Muitos são aqueles que esbanjam a vida, tal qual o filho pródigo que recebe sua riqueza e a esbanja sem critérios. Quando não se sabe o valor que algo possui, invariavelmente é certo que se perca com facilidade, que se esvaia pelo vão dos dedos como água, sem mesmo perceber. Do contrário, aquele que sabe do esforço que é necessário desprender para possuir algo, este cuida, este valoriza porque sabe quanto custou. Assim é a vida, ela nos é dada. “Não pedi para nascer”, diz o descontente com a vida, como que jogando a quem lhe concebeu a responsabilidade. Realmente não pedimos para nascer, a vida foi-nos oferecida pela união de um homem e uma mulher. Por isso talvez, essa falta de valorização; por isso esse esbanjar a vida, como se ela fosse um rio a fluir eterno e abundante. Entregamo-nos ao vício, à futilidade, à mesquinhez, a pequenez, ao desrespeito; é como se jogássemos os dias de nossa vida pela janela, carregados do que o homem pode produzir de pior. Quando um dia em que fatalmente a vida chega ao fim, nos percebemos angustiados, porque a vida passou e dela pouco se usufruiu, nos dando a impressão de que foi mais breve do que imaginávamos. Nesta posição, há aqueles que se agarram às migalhas que ainda restam como se pudessem e quisessem resgatar o tempo perdido; talvez olhar para trás pode parecer mais angustiante do que olhar para o futuro. Águas passadas... é tarde para fazer a roda da vida girar, mas não o é para se angustiar. E paradoxalmente, talvez, no momento em que nos impacta avassaladora, pode servir de motivação no sentido de usufruir melhor a vida, extrair dela o melhor.

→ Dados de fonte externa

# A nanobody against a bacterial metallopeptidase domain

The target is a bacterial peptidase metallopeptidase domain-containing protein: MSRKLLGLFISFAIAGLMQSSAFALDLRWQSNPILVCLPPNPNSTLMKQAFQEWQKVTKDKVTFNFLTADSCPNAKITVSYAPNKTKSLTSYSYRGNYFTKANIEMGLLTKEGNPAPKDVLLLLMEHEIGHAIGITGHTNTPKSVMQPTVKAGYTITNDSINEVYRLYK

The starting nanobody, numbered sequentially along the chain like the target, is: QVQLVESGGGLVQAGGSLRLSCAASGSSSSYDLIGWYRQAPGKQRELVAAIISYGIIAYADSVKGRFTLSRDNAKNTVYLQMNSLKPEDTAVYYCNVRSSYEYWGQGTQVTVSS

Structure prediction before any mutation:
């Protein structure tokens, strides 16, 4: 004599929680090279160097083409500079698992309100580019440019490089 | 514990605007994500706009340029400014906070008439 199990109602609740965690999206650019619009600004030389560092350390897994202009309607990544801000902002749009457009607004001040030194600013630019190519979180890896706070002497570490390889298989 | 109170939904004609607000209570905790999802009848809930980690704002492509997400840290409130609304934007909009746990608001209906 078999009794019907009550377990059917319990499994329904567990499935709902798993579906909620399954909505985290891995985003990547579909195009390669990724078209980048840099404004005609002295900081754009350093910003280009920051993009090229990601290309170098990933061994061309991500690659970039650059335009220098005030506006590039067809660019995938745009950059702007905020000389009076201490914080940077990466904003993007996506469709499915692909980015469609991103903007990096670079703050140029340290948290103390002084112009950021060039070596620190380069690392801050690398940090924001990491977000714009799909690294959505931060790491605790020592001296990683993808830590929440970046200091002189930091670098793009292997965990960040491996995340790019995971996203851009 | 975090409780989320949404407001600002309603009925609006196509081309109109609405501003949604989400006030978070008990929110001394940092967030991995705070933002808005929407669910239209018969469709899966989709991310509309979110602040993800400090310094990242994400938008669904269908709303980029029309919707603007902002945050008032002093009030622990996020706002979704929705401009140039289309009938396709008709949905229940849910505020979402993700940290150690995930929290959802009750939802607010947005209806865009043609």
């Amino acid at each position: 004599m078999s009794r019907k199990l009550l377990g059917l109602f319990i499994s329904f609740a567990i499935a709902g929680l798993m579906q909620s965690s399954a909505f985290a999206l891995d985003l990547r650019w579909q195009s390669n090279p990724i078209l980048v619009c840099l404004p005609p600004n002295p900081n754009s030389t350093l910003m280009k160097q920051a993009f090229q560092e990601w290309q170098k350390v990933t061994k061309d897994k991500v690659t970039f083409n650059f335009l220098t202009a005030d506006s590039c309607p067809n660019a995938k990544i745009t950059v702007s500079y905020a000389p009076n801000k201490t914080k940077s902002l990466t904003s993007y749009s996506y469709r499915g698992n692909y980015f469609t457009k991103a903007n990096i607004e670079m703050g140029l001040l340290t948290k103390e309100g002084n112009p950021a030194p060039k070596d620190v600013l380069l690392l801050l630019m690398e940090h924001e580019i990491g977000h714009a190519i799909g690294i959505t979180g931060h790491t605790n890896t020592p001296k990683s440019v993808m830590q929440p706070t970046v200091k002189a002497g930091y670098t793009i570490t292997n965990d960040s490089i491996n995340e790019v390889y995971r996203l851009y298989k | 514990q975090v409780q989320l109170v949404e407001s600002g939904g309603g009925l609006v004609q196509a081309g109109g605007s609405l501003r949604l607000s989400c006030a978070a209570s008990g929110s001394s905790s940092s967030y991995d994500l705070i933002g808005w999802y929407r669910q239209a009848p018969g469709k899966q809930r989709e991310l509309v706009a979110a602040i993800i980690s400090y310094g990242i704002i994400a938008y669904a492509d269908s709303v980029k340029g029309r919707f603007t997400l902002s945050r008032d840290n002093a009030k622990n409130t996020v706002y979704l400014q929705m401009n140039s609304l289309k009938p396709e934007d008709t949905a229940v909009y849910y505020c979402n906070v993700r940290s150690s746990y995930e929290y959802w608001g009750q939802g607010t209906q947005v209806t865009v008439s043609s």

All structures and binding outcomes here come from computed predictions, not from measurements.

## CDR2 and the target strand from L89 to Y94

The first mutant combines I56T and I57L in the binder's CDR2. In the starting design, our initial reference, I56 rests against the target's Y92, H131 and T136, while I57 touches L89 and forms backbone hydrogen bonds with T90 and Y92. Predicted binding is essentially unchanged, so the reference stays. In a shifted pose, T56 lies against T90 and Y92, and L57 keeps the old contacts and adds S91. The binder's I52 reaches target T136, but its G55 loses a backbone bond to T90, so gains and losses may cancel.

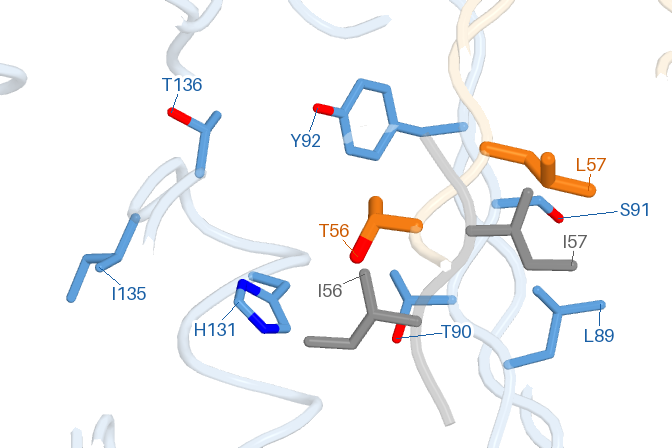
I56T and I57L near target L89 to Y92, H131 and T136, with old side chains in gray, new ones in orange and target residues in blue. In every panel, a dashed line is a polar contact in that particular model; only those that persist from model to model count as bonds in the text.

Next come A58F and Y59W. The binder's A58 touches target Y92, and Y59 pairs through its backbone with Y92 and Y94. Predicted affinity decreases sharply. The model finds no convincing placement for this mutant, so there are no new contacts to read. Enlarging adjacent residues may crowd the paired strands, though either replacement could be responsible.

Recebemos gratuitamente a vida, nem por isso precisamos esbanjá-la.
Odair Comin
Psicólogo e Escritor
Autor do livro: Filoterapia - Conhece-te a ti mesmo

Um comentário:

Psiquismo Desmistificado disse...

Parabéns pelo texto.
Angústia tem sido uma das maiores queixas que presenciamos atualmente.
O ser humano parece estar perdido em uma crise existencial infindável.